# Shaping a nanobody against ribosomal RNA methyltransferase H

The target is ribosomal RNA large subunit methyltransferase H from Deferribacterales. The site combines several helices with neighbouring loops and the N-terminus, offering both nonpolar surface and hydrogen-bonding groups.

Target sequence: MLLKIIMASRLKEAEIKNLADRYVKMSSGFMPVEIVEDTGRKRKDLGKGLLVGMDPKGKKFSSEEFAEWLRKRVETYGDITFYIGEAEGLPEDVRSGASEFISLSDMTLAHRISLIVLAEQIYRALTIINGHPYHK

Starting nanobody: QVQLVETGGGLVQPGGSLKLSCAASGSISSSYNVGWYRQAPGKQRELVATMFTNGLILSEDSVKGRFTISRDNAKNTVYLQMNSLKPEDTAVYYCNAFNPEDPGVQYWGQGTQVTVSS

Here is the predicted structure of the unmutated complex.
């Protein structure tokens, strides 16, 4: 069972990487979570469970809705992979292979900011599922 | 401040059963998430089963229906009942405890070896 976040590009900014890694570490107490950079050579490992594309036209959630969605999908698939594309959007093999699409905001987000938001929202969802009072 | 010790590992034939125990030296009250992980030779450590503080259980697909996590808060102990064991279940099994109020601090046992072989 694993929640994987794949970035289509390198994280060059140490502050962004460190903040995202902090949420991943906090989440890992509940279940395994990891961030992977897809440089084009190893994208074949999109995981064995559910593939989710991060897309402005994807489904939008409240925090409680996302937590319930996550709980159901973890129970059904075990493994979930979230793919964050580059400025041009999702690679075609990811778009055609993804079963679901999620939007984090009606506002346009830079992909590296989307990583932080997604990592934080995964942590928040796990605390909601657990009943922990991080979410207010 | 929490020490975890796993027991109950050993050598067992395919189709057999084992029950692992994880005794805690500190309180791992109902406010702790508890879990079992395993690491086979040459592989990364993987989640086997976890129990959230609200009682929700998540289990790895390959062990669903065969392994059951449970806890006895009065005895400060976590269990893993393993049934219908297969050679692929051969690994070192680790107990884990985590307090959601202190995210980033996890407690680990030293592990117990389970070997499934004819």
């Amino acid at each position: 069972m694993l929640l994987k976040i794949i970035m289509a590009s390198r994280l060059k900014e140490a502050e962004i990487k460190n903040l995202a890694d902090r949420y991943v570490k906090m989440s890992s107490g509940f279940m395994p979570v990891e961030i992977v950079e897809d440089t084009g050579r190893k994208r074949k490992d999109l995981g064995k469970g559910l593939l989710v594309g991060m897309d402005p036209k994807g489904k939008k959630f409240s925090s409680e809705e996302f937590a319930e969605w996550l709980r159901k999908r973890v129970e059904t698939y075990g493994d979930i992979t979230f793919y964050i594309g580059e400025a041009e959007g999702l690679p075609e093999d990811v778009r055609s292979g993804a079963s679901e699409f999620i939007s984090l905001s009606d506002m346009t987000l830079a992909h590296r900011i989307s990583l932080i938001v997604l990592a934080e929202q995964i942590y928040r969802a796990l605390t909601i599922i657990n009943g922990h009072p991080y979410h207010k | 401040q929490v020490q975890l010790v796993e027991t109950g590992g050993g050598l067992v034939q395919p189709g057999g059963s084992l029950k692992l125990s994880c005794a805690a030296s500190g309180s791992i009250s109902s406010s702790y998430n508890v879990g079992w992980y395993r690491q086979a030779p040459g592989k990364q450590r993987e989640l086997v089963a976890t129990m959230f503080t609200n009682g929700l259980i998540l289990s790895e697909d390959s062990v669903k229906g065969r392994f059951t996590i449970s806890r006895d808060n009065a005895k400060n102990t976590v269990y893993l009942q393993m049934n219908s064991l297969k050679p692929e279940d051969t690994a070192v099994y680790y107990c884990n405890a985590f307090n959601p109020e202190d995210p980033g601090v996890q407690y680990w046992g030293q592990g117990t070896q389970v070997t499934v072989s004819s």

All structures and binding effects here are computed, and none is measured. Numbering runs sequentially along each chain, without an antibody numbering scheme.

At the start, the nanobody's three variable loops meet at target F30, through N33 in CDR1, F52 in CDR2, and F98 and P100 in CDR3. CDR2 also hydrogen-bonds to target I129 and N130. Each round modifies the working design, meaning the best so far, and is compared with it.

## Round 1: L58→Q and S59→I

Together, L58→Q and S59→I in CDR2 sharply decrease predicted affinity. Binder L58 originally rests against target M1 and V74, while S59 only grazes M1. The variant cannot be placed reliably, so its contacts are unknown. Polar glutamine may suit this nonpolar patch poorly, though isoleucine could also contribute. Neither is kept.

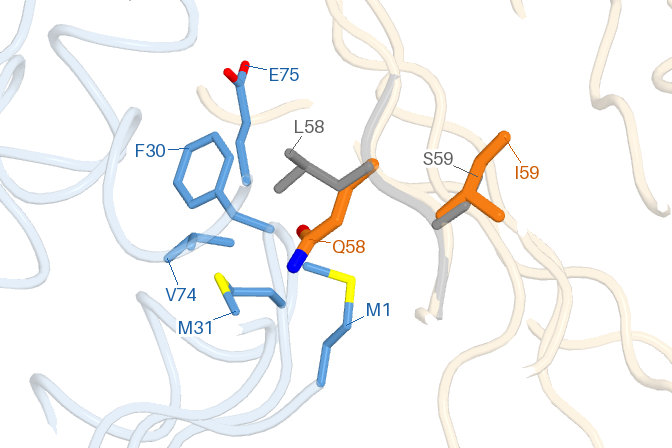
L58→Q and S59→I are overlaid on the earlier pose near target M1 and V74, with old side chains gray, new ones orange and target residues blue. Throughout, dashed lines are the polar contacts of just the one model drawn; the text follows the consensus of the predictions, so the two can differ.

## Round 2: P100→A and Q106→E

-- Work request --
The answer should be a single number: how many lines in the entries contain "ribosomal".

-- Task output --
2